**ABOUT THIS EXERCISE**: In the entries below, find the line with "Phenylalanine 43 to glutamine, with" and print exactly every line from there up to and including the line with "Predicted starting complex, target", with no other lines.

(Excerpts from a dataset)
▬▬▬▬▬▬▬▬▬▬
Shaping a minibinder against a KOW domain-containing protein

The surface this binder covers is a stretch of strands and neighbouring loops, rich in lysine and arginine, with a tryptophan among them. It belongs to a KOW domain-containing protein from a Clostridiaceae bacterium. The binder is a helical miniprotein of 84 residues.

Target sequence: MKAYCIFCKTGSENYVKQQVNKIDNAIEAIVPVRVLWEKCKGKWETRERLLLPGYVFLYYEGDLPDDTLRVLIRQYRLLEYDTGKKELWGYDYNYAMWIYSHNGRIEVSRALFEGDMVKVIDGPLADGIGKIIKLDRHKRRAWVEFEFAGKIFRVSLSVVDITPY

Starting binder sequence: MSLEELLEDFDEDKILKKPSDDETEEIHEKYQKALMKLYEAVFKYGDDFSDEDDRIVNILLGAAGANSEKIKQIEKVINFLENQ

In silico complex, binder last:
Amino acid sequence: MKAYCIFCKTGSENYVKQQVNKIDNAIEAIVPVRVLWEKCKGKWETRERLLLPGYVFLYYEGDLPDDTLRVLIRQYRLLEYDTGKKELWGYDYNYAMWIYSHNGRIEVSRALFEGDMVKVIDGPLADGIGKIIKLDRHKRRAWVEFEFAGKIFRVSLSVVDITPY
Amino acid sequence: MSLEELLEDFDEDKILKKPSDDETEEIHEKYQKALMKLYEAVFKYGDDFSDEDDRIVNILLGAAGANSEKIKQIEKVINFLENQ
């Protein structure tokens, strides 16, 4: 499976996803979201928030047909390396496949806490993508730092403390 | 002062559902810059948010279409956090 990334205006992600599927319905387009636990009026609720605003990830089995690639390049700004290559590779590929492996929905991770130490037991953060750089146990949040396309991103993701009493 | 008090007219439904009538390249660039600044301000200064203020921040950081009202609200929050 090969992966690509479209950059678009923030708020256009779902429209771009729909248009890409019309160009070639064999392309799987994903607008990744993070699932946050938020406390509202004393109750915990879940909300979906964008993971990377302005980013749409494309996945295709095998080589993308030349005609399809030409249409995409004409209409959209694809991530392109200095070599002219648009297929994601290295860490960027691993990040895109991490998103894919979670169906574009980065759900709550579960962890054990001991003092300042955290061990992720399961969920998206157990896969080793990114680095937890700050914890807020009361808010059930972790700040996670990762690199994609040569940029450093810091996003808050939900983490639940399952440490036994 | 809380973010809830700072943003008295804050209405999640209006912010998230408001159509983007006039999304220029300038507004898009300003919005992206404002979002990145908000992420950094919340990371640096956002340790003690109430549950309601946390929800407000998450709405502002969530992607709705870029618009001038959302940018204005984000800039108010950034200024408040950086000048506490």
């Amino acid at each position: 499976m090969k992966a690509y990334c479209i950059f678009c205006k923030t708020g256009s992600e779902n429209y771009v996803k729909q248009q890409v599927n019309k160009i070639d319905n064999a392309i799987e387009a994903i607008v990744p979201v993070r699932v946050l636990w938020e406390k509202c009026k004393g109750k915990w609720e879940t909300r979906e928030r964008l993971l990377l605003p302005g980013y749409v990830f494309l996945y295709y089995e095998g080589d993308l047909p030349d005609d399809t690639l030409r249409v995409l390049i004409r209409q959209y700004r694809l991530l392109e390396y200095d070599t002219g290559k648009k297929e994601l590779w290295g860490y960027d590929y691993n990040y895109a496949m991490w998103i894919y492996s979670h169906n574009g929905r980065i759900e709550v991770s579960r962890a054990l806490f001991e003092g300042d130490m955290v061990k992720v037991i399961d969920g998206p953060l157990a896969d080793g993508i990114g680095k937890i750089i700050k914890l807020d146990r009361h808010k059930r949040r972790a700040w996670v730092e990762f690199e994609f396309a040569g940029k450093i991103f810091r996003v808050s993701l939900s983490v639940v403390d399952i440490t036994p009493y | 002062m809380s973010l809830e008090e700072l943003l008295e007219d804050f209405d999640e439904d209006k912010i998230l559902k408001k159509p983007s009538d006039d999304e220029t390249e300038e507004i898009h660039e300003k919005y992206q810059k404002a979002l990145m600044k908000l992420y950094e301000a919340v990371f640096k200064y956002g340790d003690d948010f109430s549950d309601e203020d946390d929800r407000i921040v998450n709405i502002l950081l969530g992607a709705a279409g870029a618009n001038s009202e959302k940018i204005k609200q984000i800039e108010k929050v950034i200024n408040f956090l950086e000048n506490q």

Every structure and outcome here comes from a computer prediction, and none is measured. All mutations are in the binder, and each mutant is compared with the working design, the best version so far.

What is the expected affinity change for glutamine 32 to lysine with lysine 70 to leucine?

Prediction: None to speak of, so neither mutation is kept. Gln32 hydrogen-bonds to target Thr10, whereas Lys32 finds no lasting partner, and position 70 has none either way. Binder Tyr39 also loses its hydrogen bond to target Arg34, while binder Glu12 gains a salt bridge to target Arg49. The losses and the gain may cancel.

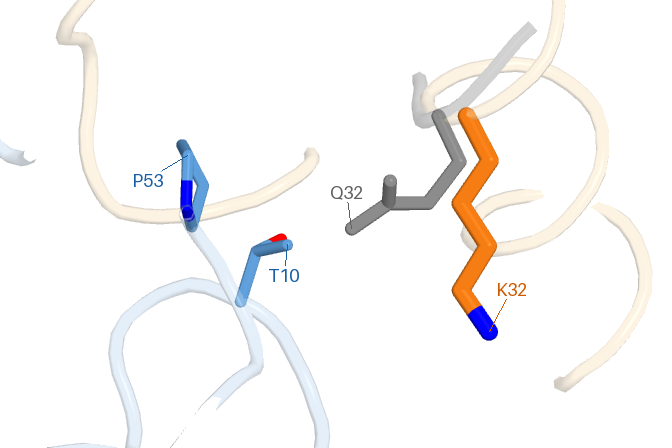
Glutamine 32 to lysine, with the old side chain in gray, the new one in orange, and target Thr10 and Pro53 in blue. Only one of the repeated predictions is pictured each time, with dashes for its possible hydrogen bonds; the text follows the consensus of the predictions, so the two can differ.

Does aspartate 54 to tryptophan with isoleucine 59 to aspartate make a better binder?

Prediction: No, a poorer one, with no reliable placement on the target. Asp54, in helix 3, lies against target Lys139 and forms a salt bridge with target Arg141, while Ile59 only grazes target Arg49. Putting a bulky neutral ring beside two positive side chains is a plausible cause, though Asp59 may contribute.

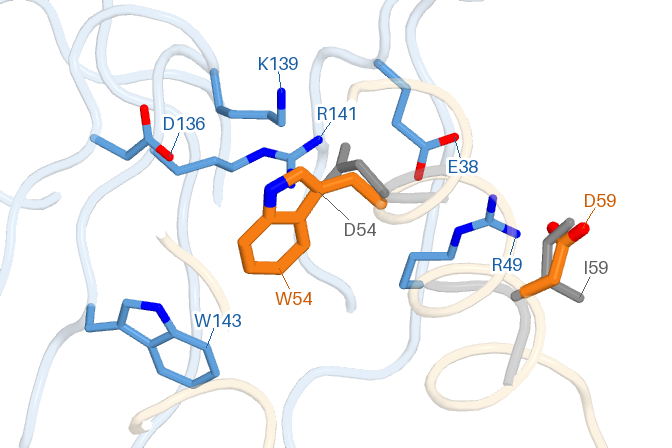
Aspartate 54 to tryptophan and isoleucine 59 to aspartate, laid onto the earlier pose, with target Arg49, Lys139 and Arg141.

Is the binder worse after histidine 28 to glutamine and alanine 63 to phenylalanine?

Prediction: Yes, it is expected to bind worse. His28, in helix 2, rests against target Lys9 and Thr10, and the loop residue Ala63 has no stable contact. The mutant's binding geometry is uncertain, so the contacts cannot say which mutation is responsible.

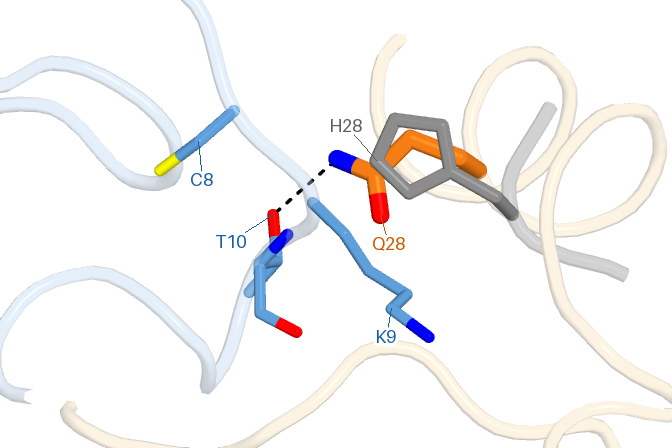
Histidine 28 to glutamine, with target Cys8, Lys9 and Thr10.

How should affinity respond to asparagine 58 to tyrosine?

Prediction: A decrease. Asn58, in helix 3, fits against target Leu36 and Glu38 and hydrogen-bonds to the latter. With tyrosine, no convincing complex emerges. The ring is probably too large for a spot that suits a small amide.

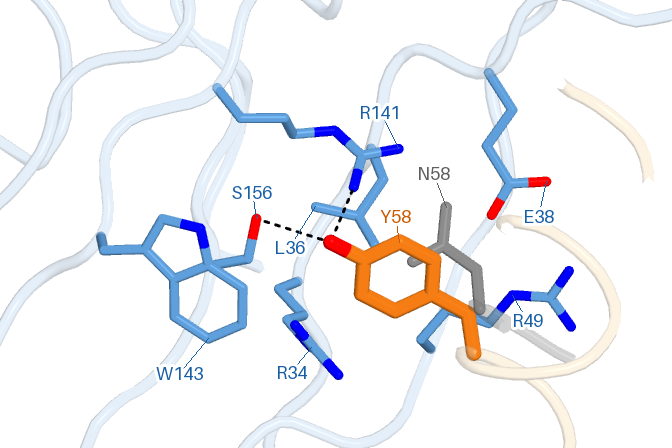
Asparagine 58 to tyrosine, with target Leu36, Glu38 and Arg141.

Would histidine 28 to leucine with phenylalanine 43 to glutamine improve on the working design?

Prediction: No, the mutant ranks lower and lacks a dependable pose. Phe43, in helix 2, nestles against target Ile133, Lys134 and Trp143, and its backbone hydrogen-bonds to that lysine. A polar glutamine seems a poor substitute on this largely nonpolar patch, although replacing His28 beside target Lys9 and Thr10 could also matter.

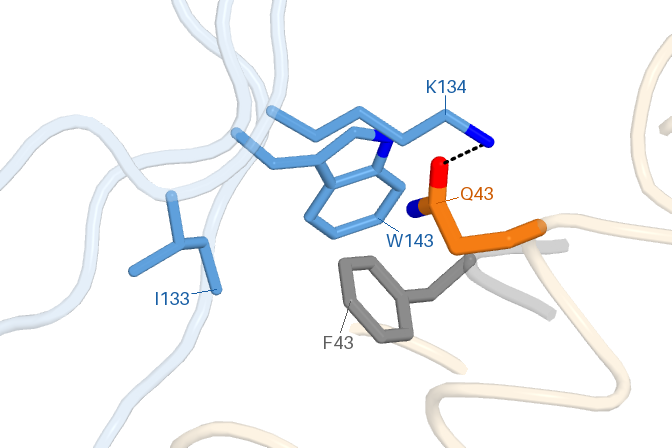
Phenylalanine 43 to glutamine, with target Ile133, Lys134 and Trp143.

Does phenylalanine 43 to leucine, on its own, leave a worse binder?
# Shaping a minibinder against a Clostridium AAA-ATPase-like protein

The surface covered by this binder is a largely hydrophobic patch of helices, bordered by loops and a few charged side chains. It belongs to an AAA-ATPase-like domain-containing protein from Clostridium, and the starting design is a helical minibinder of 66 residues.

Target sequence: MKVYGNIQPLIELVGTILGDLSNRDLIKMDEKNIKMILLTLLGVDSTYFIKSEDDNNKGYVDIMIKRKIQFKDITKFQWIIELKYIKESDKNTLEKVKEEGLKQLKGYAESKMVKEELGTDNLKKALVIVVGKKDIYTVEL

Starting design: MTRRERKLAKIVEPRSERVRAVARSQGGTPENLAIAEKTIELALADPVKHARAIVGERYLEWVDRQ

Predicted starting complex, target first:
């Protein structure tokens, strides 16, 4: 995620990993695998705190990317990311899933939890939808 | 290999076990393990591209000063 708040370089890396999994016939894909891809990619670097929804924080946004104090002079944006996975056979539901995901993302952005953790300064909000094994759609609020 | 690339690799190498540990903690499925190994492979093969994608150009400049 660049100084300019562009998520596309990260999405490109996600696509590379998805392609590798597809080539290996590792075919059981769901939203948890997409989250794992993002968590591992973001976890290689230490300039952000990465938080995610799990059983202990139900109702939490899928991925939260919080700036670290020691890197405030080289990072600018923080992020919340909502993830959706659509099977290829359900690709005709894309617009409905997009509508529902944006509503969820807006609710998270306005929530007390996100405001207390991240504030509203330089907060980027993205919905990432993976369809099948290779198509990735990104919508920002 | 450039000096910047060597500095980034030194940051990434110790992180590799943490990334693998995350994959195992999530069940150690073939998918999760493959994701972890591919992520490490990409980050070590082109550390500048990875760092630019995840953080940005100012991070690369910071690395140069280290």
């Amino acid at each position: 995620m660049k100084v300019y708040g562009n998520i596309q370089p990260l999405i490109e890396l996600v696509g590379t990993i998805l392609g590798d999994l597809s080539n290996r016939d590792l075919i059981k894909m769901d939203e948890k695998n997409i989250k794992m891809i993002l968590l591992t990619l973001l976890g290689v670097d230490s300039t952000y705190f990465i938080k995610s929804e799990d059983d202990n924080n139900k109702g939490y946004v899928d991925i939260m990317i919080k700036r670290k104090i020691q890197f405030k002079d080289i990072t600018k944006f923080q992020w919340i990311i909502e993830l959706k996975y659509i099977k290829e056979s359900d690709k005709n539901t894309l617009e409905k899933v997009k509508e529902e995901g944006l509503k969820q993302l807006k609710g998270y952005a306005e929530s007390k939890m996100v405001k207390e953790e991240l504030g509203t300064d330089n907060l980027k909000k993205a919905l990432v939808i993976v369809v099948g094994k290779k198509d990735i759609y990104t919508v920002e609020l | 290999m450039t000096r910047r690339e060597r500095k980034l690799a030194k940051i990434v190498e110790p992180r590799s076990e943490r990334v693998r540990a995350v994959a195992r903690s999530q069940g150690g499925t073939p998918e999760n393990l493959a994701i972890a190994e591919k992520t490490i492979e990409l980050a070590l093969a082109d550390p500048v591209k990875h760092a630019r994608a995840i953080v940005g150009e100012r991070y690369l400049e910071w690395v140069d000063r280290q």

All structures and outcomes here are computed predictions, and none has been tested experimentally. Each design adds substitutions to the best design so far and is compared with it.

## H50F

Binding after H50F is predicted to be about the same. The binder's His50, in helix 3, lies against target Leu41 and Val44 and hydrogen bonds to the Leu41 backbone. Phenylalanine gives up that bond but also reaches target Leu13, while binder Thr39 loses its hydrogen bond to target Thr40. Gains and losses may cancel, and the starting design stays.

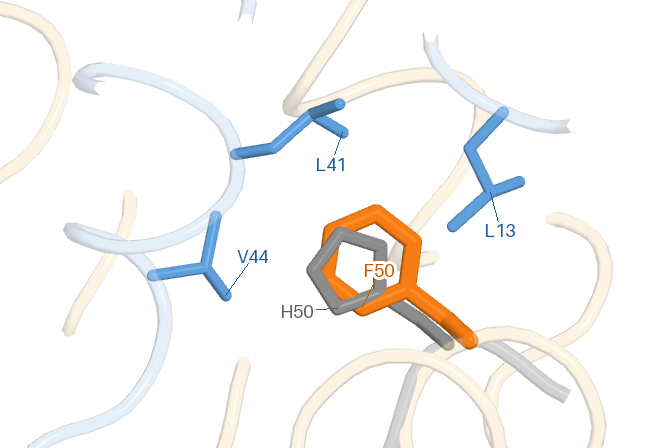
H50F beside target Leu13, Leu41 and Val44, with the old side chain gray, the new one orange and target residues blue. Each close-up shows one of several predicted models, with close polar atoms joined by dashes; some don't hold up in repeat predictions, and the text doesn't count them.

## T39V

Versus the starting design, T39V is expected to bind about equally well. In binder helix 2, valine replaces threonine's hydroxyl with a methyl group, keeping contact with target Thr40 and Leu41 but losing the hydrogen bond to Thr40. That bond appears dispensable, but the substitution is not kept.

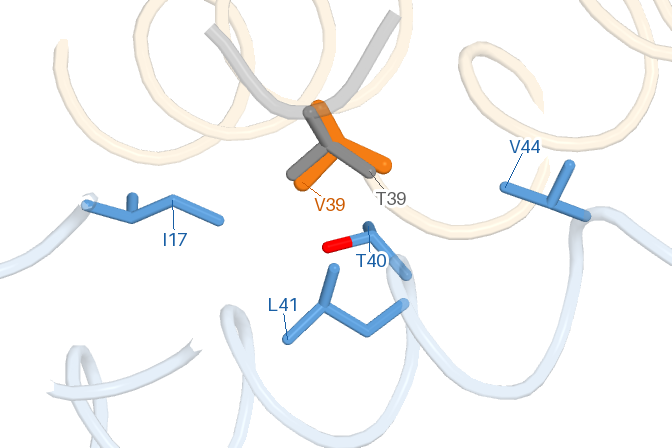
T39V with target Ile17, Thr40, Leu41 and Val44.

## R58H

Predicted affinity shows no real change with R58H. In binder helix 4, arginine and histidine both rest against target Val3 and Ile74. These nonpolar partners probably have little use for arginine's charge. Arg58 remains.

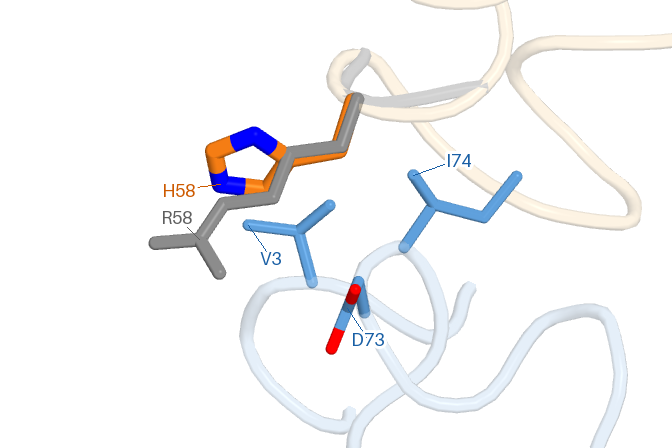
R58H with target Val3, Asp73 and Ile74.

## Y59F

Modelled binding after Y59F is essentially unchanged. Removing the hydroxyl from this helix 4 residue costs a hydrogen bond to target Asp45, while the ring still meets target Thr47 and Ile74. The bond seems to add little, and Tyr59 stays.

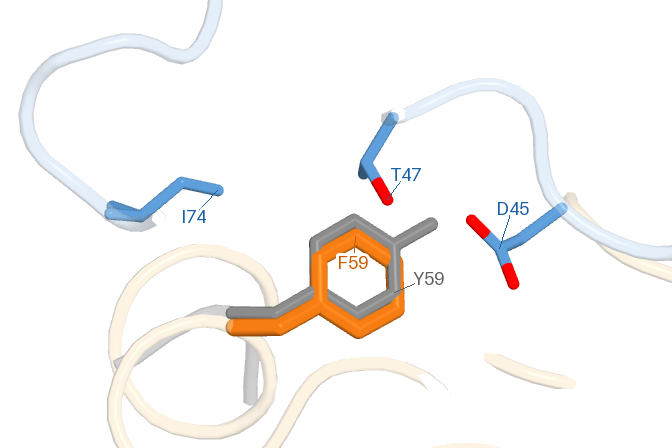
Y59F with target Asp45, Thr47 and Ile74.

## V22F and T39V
▬▬▬▬▬▬▬▬▬▬
**TASK RESPONSE**:
Phenylalanine 43 to glutamine, with target Ile133, Lys134 and Trp143.

Does phenylalanine 43 to leucine, on its own, leave a worse binder?
# Shaping a minibinder against a Clostridium AAA-ATPase-like protein

The surface covered by this binder is a largely hydrophobic patch of helices, bordered by loops and a few charged side chains. It belongs to an AAA-ATPase-like domain-containing protein from Clostridium, and the starting design is a helical minibinder of 66 residues.

Target sequence: MKVYGNIQPLIELVGTILGDLSNRDLIKMDEKNIKMILLTLLGVDSTYFIKSEDDNNKGYVDIMIKRKIQFKDITKFQWIIELKYIKESDKNTLEKVKEEGLKQLKGYAESKMVKEELGTDNLKKALVIVVGKKDIYTVEL

Starting design: MTRRERKLAKIVEPRSERVRAVARSQGGTPENLAIAEKTIELALADPVKHARAIVGERYLEWVDRQ

Predicted starting complex, target first:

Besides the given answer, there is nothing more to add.